You can eat out in a lot of different ways in China. At the low end of the pricing, there are the innumerable cheap, low-thrills, side street restaurants where you can get fried noodles or dumplings knocked up pretty cheaply, and knowing that it will keep you full until your next meal.

Then there are more expensive Chinese restaurants, often found at malls or business parks, where you can have more specific or well-known dishes cooked up for a little bit more. These are the places where you’re also likely to find regionally specific food, whether it’s sticky pork in Hanghzou or crispy duck in Beijing. Tasty.

If you’re missing home and fancy some typical Western food, you can expect it to be a little more pricey due to the ingredients needed to cook it. There are plenty of options in most cities though, and some cities offer far wider cuisines than simply Western, meaning you can find whatever you fancy with a search on TripAdvisor.

McDonalds (and other fast food joints) have a far better reputation here than they do at home. Whereas in the UK they are seen as cheap and unhealthy, here they are seen as world-class brands, with good quality meals. So you pay roughly the same you would at home for your McNuggets and Big Mac’s.

This is similar with coffee – which is largely a new trend to China’s tea-loving people. Starbucks is seen as a decent brand, again much unlike at home! New coffee shops are popping up everywhere and offer a really cosy experience if you want to sit in and chat with friends or do some work on your laptop.

Grocery Shopping:

If you want to cook for yourself, you can do, although ingredients you’re used to using in Britain might be a little expensive here.

This is because of dietary differences between China and the West. Dairy products are seriously uncommon in China, making milk, and sadly, cheese, quite an expense. But if you are a cheese addict, it is available for you to buy! Which is obviously brie-lliant.

Fruit is pretty darn cheap here, with plenty of interesting options aside from apples and bananas. You can eat mango and watermelon here pretty cheap, and if you’re feeling really adventurous, lychee and dragon fruit are popular and inexpensive choices too. Lots of fruit shops too are recently bringing in smoothie makers too and can offer you a juice at a decent price – made on the spot.


As transport prices continue to soar in the UK, prices here in China are subsidised, as they continue to be regarded as an important tool for people to use as China develops. There’s no difference in the prices you pay as a foreigner in comparison to a local, so you’ll be zooming around the city on pennies.

Taxi’s too are pretty good value. Just make sure that your driver has put the meter on at the front of the dashboard to ensure you’re not being scammed and surprised with a hefty fee at the end (though this is unlikely anyway). You’ll know the meter if you can see some little red numbers going up at the front of the car.

The quicker you get familiar with Chinese apps too, the better. Because DiDi taxi’s (that’s China’s version of uber) are even more affordable, and much more convenient, as the DiDi app comes in English and offers you an in-app method of communicating with your driver whilst you wait to be picked up.

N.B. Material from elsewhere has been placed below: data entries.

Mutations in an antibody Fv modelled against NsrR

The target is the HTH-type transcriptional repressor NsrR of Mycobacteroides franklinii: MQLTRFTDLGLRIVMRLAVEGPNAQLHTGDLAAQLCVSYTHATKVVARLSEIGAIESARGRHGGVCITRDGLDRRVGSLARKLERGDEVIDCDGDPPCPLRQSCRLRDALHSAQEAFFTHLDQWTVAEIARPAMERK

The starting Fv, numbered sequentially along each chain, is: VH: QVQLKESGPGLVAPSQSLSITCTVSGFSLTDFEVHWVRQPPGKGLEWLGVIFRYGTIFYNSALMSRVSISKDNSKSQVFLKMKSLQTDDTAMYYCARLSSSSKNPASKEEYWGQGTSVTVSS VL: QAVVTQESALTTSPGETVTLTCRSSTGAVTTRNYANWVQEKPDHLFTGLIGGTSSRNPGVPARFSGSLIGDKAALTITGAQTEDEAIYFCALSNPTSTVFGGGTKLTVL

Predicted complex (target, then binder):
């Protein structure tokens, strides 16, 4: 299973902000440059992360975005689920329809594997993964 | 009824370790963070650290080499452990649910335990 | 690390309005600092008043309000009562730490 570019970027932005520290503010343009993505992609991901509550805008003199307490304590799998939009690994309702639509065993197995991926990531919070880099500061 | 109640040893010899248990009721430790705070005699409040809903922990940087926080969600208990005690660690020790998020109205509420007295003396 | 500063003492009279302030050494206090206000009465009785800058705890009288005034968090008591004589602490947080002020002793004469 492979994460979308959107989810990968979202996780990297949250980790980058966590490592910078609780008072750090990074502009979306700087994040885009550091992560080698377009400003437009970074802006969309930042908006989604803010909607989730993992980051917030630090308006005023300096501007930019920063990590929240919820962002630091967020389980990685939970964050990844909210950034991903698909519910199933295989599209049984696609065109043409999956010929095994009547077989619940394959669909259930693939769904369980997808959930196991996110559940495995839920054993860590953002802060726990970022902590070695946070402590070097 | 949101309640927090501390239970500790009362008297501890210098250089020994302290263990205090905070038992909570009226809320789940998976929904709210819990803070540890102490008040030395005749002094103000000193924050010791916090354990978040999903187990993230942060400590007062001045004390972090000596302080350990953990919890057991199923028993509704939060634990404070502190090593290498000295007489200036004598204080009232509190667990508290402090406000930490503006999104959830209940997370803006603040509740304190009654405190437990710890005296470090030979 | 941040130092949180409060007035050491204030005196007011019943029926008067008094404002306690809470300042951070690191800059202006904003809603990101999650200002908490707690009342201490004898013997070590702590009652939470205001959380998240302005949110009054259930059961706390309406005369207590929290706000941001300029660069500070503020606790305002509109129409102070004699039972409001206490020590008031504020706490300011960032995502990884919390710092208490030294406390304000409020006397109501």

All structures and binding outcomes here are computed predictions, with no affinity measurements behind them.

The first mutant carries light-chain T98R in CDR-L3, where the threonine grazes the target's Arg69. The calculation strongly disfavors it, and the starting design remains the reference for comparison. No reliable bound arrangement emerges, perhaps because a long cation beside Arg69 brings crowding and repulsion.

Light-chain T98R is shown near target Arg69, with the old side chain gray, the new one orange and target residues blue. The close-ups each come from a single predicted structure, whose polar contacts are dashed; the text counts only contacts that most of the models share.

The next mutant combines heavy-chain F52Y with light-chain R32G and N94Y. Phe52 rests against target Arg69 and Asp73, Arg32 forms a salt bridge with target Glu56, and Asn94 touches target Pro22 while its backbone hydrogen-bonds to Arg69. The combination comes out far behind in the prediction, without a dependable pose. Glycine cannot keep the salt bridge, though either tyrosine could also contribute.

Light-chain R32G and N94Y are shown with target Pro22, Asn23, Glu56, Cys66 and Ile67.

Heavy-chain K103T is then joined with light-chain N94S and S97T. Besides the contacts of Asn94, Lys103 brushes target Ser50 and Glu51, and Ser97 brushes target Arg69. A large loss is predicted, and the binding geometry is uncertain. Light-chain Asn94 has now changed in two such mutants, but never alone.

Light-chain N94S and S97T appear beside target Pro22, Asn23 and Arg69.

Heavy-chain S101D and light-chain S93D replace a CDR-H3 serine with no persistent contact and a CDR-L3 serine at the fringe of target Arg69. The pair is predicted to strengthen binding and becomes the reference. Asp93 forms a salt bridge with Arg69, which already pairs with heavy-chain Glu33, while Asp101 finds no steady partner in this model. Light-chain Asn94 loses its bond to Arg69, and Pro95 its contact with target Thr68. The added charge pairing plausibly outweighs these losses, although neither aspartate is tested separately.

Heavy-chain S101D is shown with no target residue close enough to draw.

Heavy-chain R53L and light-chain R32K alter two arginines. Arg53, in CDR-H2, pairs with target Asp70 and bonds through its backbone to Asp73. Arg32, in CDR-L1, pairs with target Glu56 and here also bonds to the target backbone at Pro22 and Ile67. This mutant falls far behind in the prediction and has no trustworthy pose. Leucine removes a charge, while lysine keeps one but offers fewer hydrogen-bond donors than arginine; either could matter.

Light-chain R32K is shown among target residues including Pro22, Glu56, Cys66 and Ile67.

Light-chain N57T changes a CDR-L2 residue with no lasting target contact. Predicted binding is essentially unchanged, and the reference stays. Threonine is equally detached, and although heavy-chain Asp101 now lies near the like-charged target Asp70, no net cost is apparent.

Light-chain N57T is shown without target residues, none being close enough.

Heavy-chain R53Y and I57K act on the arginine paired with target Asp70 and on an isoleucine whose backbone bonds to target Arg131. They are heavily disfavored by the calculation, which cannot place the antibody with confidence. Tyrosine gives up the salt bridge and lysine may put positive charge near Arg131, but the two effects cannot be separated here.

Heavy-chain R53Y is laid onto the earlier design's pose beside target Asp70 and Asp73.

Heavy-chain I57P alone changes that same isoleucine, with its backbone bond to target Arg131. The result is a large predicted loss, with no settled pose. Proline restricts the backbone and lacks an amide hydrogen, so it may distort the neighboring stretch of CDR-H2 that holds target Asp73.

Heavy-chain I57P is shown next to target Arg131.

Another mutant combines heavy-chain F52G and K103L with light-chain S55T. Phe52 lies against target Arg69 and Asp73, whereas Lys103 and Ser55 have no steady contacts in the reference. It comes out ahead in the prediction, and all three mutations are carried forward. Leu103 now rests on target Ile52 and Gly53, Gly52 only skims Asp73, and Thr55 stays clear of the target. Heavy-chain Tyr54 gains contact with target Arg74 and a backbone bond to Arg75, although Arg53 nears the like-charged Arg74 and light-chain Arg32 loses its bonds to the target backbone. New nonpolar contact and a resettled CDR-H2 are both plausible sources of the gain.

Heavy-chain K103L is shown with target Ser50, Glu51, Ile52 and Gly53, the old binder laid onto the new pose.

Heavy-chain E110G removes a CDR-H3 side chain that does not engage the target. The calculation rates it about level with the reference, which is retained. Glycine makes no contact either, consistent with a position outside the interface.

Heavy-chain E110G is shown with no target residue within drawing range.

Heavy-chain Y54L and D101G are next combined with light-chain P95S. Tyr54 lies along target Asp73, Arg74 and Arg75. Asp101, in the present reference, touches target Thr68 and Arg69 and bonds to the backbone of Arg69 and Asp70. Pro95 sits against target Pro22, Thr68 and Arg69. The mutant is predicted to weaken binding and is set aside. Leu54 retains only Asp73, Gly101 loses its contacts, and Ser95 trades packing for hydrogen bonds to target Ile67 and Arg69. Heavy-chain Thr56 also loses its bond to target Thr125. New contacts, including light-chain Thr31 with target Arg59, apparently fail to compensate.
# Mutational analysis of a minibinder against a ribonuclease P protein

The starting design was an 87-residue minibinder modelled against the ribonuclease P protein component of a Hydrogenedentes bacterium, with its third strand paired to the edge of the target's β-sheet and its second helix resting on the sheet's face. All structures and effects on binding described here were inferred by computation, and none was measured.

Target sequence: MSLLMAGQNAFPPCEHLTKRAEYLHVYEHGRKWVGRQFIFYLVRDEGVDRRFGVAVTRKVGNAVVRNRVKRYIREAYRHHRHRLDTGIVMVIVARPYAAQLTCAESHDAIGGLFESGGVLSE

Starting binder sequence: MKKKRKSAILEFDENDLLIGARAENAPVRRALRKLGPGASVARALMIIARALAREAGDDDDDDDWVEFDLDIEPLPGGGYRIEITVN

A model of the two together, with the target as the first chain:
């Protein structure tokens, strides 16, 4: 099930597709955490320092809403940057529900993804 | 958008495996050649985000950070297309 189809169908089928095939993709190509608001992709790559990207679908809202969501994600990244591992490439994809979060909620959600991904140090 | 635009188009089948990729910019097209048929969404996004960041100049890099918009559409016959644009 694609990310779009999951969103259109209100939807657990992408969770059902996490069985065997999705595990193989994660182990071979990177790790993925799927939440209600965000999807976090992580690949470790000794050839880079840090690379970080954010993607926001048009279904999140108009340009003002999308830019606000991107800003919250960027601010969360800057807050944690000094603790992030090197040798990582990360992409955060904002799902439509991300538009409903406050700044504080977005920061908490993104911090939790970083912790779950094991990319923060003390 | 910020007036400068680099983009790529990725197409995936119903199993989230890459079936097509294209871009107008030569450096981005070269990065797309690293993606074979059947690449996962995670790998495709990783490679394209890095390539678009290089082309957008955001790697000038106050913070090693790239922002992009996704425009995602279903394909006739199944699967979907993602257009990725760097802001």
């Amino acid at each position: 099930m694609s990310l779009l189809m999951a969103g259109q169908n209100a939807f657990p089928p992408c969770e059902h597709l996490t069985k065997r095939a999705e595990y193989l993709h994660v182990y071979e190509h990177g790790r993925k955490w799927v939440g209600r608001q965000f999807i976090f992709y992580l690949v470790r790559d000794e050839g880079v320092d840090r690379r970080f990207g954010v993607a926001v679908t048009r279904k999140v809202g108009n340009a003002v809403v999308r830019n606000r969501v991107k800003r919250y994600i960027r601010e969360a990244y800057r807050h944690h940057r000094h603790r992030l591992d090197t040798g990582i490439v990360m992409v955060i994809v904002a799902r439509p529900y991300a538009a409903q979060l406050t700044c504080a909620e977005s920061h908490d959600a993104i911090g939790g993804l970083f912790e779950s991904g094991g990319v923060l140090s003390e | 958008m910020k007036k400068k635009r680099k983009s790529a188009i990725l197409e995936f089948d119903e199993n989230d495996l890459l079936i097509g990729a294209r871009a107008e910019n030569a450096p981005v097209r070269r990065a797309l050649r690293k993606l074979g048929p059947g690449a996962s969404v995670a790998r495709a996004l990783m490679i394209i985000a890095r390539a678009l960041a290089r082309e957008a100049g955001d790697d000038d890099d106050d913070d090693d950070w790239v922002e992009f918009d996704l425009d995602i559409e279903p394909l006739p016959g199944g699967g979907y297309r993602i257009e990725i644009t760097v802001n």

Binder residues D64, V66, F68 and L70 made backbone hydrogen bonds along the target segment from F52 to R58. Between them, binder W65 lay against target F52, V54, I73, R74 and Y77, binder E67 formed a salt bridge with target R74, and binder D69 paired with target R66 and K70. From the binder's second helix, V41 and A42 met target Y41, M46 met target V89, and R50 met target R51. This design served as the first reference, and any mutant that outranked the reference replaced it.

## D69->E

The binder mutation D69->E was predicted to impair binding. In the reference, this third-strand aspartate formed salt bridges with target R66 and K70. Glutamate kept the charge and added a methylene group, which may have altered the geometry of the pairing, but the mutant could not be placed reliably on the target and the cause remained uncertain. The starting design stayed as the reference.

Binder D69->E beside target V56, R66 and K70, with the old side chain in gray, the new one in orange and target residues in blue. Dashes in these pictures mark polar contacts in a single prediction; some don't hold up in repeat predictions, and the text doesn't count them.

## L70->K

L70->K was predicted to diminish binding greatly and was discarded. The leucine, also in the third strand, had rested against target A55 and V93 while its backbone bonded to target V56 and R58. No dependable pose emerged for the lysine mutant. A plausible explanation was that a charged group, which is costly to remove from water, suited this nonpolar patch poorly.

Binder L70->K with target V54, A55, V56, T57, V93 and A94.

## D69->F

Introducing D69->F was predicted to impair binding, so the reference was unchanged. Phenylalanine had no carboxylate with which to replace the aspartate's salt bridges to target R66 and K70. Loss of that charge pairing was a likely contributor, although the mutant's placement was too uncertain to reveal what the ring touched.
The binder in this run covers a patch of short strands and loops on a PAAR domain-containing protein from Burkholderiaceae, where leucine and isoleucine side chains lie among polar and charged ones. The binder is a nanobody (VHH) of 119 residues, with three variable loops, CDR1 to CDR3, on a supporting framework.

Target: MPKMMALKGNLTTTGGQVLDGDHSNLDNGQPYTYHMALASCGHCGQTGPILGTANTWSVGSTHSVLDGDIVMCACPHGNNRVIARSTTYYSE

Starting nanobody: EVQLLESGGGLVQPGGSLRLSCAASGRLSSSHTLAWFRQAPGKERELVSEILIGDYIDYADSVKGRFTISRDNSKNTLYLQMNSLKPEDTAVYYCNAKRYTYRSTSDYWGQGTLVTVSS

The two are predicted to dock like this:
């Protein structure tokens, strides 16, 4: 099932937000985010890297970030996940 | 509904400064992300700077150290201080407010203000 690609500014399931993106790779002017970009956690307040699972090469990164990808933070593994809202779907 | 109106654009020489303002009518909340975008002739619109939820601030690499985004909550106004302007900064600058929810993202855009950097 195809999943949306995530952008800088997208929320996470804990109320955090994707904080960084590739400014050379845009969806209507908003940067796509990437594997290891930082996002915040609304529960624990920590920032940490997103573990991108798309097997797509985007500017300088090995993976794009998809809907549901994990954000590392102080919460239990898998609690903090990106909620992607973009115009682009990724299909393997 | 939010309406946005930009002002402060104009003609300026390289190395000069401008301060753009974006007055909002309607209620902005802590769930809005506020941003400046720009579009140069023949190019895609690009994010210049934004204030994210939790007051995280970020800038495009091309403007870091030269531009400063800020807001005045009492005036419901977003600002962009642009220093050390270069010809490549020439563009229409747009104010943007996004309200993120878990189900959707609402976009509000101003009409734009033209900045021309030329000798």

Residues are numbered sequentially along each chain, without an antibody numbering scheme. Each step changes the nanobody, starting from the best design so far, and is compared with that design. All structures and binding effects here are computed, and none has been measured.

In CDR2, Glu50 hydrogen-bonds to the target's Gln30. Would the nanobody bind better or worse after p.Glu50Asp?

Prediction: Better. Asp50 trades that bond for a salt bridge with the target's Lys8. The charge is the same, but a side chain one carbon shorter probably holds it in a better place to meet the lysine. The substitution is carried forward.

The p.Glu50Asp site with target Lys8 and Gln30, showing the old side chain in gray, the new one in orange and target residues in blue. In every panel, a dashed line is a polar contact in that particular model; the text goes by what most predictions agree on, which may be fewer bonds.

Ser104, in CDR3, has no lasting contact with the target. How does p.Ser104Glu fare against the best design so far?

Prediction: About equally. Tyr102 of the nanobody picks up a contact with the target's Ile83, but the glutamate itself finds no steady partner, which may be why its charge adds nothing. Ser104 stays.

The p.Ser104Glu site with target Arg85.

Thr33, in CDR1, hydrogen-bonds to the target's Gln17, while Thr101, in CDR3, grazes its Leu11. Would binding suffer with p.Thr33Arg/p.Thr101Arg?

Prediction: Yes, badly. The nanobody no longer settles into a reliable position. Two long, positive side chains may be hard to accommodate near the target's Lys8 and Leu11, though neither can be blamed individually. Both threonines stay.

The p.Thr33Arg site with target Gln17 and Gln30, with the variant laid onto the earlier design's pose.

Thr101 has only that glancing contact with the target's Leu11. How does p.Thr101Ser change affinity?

Leisure costs all depend on you as a person. Do you want a gym membership? How often do you usually head to the cinema, if at all? Are you fashion crazy, or do you not really care for this?

If you like buying clothes, one thing you’ll want to do once you get here is learn about TaoBao. This is China’s person-to-person e-commerce app, a cross between eBay and Amazon, where you can buy, well, if it’s legal, pretty much anything. But it’s seriously good for fashion, whether it’s high end stuff at a good price, or scarily good (and cheap) fakes, you’ll find that sellers here always have their eyes on the latest trends. Just remember to ask them if they are selling Chinese or Western sizes!

So, now you know the average cost of living in China, why not try and work out how much you’re likely to spend of your salary in a month? We think you’ll be pleasantly surprised!